In an accompanying editorial, Howard Hughes Medical Institute investigator Edwin M. Stone at the University of Iowa contends that now that these trials have shown the drug's "miraculous" effects on patients' eyesight, a crucial next step is to compare ranibizumab to a related drug, bevacizumab. Although it is not FDA-approved for use in the eye, bevacizumab also appears to be effective in treating neovascular macular degeneration. Importantly, a single dose of bevacizumab costs less than $150, compared to more than $2,000 per dose for ranibizumab.
Both ranibizumab and bevacizumab work by inhibiting a protein known as vascular endothelial growth factor (VEGF), which promotes blood vessel growth. Bevacizumab was originally designed to block blood vessel growth in tumors, halting cancer cells' growth by eliminating their oxygen supply. In 2004, bevacizumab, which is marketed by Genentech under the brand name Avastin, was approved by the FDA for the treatment of metastatic colon cancer.
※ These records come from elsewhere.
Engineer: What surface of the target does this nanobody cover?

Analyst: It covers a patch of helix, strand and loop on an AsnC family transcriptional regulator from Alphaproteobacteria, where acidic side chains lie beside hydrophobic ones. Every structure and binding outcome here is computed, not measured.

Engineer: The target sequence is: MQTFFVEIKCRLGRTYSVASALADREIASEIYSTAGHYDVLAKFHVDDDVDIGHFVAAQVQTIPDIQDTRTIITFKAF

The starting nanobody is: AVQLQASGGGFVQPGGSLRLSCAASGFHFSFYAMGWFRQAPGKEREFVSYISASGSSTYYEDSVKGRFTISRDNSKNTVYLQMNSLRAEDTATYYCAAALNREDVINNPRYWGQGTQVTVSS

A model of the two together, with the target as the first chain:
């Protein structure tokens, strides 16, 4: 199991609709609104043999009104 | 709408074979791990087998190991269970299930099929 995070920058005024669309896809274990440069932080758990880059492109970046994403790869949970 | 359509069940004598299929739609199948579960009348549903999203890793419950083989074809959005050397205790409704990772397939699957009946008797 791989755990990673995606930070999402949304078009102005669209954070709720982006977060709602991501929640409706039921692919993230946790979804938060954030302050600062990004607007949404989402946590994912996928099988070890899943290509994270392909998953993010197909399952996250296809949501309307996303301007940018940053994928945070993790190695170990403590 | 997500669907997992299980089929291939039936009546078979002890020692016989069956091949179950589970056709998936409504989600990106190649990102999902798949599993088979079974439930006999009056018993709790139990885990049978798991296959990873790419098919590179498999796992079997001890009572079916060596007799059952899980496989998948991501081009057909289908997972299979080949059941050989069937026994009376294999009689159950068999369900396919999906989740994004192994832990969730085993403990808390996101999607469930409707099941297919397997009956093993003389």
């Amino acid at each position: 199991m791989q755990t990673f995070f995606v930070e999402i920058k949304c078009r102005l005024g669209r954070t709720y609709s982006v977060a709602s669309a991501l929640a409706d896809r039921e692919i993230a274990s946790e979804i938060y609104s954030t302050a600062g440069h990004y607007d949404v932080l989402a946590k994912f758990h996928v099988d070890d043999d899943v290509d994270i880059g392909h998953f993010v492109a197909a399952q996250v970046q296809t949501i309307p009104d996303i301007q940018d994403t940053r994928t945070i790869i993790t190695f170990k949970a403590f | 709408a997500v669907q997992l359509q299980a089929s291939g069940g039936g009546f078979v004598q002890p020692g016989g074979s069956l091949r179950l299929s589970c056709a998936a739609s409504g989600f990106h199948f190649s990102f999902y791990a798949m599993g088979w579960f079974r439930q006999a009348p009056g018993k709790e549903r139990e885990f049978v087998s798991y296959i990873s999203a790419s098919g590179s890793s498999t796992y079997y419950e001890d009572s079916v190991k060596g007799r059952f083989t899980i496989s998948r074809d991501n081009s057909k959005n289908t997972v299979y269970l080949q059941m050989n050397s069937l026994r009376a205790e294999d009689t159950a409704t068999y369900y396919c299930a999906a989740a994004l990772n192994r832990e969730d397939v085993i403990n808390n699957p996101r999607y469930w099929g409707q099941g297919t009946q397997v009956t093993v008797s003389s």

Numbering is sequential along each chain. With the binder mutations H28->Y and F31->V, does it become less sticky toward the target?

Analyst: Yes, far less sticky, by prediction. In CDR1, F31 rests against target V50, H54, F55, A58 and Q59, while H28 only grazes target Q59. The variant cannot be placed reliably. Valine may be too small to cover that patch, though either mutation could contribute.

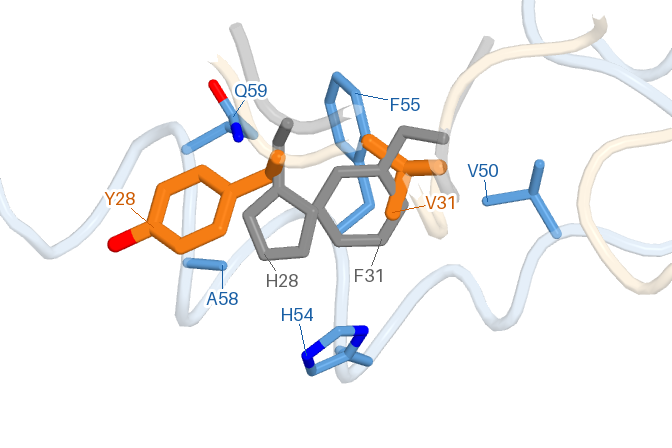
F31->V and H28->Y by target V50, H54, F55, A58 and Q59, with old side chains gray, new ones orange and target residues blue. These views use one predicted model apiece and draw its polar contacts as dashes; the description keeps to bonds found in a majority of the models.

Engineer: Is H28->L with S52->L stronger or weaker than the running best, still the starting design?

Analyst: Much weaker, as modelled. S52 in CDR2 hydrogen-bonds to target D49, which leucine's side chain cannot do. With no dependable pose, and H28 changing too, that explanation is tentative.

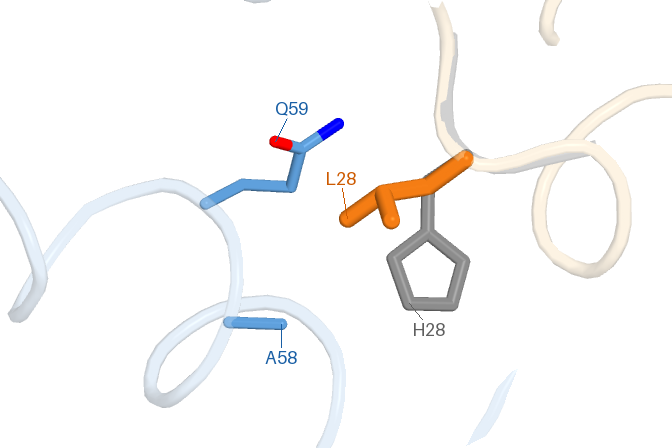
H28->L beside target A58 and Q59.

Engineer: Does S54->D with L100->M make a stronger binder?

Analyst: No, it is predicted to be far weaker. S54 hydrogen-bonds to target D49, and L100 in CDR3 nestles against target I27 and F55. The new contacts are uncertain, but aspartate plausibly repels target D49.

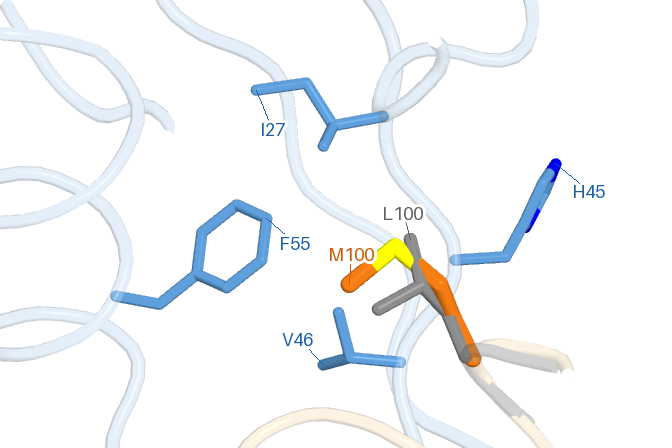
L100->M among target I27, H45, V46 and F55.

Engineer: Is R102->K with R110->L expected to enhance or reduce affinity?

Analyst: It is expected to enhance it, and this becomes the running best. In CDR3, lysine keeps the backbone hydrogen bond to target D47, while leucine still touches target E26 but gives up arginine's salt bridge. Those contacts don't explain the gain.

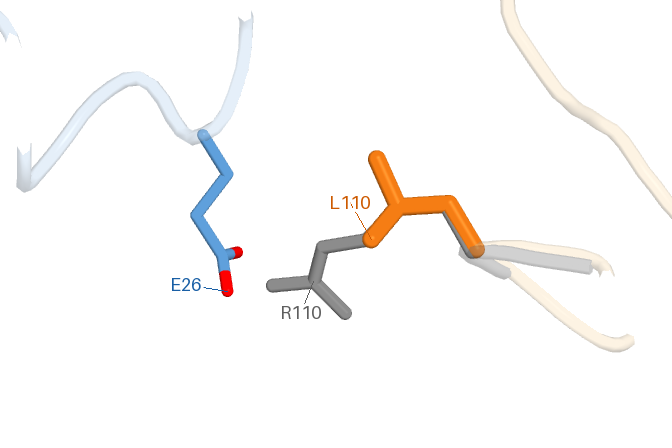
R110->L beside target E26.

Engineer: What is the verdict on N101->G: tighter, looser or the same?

In neovascular macular degeneration, new blood vessels grow underneath the retina, altering the eye's structure and function. Only about 10 percent of patients with macular degeneration develop neovascularization, but in those who do, the effects are often severe. While blocking blood vessel growth is exactly what doctors who treat neovascular macular degeneration would like to do, some scientists suspected bevacizumab might be too large a molecule to reach the part of the eye where it was needed. Ranibizumab is a smaller molecule, specifically designed to eliminate this problem.